**PROBLEM REQUIREMENTS:**
Copy the records exactly, every one of them.

-------- RECORDS SHOWN --------

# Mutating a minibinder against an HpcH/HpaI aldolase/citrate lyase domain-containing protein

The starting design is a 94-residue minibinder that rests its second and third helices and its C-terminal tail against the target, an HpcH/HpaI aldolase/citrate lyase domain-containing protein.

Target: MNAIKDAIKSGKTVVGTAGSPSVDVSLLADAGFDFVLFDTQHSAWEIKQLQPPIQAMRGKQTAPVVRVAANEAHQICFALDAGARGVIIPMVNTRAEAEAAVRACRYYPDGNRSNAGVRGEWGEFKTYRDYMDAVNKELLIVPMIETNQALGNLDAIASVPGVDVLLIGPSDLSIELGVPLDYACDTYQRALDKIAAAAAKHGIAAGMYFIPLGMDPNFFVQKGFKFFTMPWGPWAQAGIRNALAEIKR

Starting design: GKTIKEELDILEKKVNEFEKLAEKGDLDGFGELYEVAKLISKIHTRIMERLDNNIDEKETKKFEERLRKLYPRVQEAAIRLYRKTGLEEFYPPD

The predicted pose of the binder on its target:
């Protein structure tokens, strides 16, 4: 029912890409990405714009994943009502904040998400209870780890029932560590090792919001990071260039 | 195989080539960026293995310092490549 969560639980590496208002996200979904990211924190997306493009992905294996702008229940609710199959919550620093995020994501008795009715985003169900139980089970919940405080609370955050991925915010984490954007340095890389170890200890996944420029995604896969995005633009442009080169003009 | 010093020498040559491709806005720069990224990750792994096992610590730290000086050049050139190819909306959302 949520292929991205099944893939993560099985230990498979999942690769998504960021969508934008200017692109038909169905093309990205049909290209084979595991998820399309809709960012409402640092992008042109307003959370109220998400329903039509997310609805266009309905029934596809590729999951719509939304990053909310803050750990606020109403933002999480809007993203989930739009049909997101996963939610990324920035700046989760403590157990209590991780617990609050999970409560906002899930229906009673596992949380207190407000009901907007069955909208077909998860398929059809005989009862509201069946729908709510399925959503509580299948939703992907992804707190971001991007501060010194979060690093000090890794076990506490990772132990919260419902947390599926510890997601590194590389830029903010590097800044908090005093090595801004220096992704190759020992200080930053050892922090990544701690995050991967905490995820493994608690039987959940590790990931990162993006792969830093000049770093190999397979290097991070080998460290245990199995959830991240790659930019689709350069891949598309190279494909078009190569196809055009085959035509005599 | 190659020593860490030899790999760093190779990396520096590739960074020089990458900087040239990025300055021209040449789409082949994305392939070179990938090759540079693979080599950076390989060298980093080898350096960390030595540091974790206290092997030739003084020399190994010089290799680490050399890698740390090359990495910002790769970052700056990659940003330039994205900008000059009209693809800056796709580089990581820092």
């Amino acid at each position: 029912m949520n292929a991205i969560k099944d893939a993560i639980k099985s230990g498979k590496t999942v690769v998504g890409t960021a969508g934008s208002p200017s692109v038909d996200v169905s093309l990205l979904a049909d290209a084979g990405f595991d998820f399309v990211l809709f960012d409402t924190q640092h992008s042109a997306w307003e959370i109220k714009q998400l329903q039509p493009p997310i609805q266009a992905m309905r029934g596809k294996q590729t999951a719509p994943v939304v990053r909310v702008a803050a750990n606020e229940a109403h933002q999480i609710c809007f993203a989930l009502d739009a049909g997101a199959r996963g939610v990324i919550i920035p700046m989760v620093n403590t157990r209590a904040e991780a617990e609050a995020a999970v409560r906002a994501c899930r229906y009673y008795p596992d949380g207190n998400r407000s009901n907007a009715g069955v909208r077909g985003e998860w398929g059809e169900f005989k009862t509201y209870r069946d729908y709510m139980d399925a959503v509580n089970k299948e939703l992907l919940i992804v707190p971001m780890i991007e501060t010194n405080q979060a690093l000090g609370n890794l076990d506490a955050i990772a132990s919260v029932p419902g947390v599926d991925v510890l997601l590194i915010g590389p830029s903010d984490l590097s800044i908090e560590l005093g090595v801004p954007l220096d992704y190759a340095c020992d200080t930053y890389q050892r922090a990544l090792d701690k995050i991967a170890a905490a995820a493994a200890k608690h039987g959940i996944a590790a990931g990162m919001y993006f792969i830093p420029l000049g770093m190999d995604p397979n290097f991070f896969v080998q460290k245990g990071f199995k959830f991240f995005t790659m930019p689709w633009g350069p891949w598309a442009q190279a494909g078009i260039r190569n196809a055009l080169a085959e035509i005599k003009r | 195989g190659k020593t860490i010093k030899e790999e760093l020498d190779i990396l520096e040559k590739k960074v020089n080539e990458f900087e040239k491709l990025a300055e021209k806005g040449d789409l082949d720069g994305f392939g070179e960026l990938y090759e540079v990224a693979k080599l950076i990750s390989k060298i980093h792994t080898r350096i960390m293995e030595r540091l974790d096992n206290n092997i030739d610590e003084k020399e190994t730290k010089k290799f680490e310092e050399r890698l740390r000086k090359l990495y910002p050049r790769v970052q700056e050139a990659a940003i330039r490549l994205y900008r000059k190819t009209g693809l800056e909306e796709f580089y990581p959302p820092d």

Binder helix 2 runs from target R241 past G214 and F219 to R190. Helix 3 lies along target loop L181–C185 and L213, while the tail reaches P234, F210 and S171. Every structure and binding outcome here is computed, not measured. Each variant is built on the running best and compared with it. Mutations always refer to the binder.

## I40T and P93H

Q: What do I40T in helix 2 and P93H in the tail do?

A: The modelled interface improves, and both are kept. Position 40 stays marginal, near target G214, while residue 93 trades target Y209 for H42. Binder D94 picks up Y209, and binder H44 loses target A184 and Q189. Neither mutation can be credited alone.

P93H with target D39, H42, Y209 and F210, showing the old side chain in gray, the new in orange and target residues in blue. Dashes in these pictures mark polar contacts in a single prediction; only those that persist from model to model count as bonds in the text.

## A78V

--------

**SOLUTION TO THE EXERCISE:**
# Mutating a minibinder against an HpcH/HpaI aldolase/citrate lyase domain-containing protein

The starting design is a 94-residue minibinder that rests its second and third helices and its C-terminal tail against the target, an HpcH/HpaI aldolase/citrate lyase domain-containing protein.

Target: MNAIKDAIKSGKTVVGTAGSPSVDVSLLADAGFDFVLFDTQHSAWEIKQLQPPIQAMRGKQTAPVVRVAANEAHQICFALDAGARGVIIPMVNTRAEAEAAVRACRYYPDGNRSNAGVRGEWGEFKTYRDYMDAVNKELLIVPMIETNQALGNLDAIASVPGVDVLLIGPSDLSIELGVPLDYACDTYQRALDKIAAAAAKHGIAAGMYFIPLGMDPNFFVQKGFKFFTMPWGPWAQAGIRNALAEIKR

Starting design: GKTIKEELDILEKKVNEFEKLAEKGDLDGFGELYEVAKLISKIHTRIMERLDNNIDEKETKKFEERLRKLYPRVQEAAIRLYRKTGLEEFYPPD

The predicted pose of the binder on its target:
């Protein structure tokens, strides 16, 4: 029912890409990405714009994943009502904040998400209870780890029932560590090792919001990071260039 | 195989080539960026293995310092490549 969560639980590496208002996200979904990211924190997306493009992905294996702008229940609710199959919550620093995020994501008795009715985003169900139980089970919940405080609370955050991925915010984490954007340095890389170890200890996944420029995604896969995005633009442009080169003009 | 010093020498040559491709806005720069990224990750792994096992610590730290000086050049050139190819909306959302 949520292929991205099944893939993560099985230990498979999942690769998504960021969508934008200017692109038909169905093309990205049909290209084979595991998820399309809709960012409402640092992008042109307003959370109220998400329903039509997310609805266009309905029934596809590729999951719509939304990053909310803050750990606020109403933002999480809007993203989930739009049909997101996963939610990324920035700046989760403590157990209590991780617990609050999970409560906002899930229906009673596992949380207190407000009901907007069955909208077909998860398929059809005989009862509201069946729908709510399925959503509580299948939703992907992804707190971001991007501060010194979060690093000090890794076990506490990772132990919260419902947390599926510890997601590194590389830029903010590097800044908090005093090595801004220096992704190759020992200080930053050892922090990544701690995050991967905490995820493994608690039987959940590790990931990162993006792969830093000049770093190999397979290097991070080998460290245990199995959830991240790659930019689709350069891949598309190279494909078009190569196809055009085959035509005599 | 190659020593860490030899790999760093190779990396520096590739960074020089990458900087040239990025300055021209040449789409082949994305392939070179990938090759540079693979080599950076390989060298980093080898350096960390030595540091974790206290092997030739003084020399190994010089290799680490050399890698740390090359990495910002790769970052700056990659940003330039994205900008000059009209693809800056796709580089990581820092």
């Amino acid at each position: 029912m949520n292929a991205i969560k099944d893939a993560i639980k099985s230990g498979k590496t999942v690769v998504g890409t960021a969508g934008s208002p200017s692109v038909d996200v169905s093309l990205l979904a049909d290209a084979g990405f595991d998820f399309v990211l809709f960012d409402t924190q640092h992008s042109a997306w307003e959370i109220k714009q998400l329903q039509p493009p997310i609805q266009a992905m309905r029934g596809k294996q590729t999951a719509p994943v939304v990053r909310v702008a803050a750990n606020e229940a109403h933002q999480i609710c809007f993203a989930l009502d739009a049909g997101a199959r996963g939610v990324i919550i920035p700046m989760v620093n403590t157990r209590a904040e991780a617990e609050a995020a999970v409560r906002a994501c899930r229906y009673y008795p596992d949380g207190n998400r407000s009901n907007a009715g069955v909208r077909g985003e998860w398929g059809e169900f005989k009862t509201y209870r069946d729908y709510m139980d399925a959503v509580n089970k299948e939703l992907l919940i992804v707190p971001m780890i991007e501060t010194n405080q979060a690093l000090g609370n890794l076990d506490a955050i990772a132990s919260v029932p419902g947390v599926d991925v510890l997601l590194i915010g590389p830029s903010d984490l590097s800044i908090e560590l005093g090595v801004p954007l220096d992704y190759a340095c020992d200080t930053y890389q050892r922090a990544l090792d701690k995050i991967a170890a905490a995820a493994a200890k608690h039987g959940i996944a590790a990931g990162m919001y993006f792969i830093p420029l000049g770093m190999d995604p397979n290097f991070f896969v080998q460290k245990g990071f199995k959830f991240f995005t790659m930019p689709w633009g350069p891949w598309a442009q190279a494909g078009i260039r190569n196809a055009l080169a085959e035509i005599k003009r | 195989g190659k020593t860490i010093k030899e790999e760093l020498d190779i990396l520096e040559k590739k960074v020089n080539e990458f900087e040239k491709l990025a300055e021209k806005g040449d789409l082949d720069g994305f392939g070179e960026l990938y090759e540079v990224a693979k080599l950076i990750s390989k060298i980093h792994t080898r350096i960390m293995e030595r540091l974790d096992n206290n092997i030739d610590e003084k020399e190994t730290k010089k290799f680490e310092e050399r890698l740390r000086k090359l990495y910002p050049r790769v970052q700056e050139a990659a940003i330039r490549l994205y900008r000059k190819t009209g693809l800056e909306e796709f580089y990581p959302p820092d």

Binder helix 2 runs from target R241 past G214 and F219 to R190. Helix 3 lies along target loop L181–C185 and L213, while the tail reaches P234, F210 and S171. Every structure and binding outcome here is computed, not measured. Each variant is built on the running best and compared with it. Mutations always refer to the binder.

## I40T and P93H

Q: What do I40T in helix 2 and P93H in the tail do?

A: The modelled interface improves, and both are kept. Position 40 stays marginal, near target G214, while residue 93 trades target Y209 for H42. Binder D94 picks up Y209, and binder H44 loses target A184 and Q189. Neither mutation can be credited alone.

P93H with target D39, H42, Y209 and F210, showing the old side chain in gray, the new in orange and target residues in blue. Dashes in these pictures mark polar contacts in a single prediction; only those that persist from model to model count as bonds in the text.

## A78V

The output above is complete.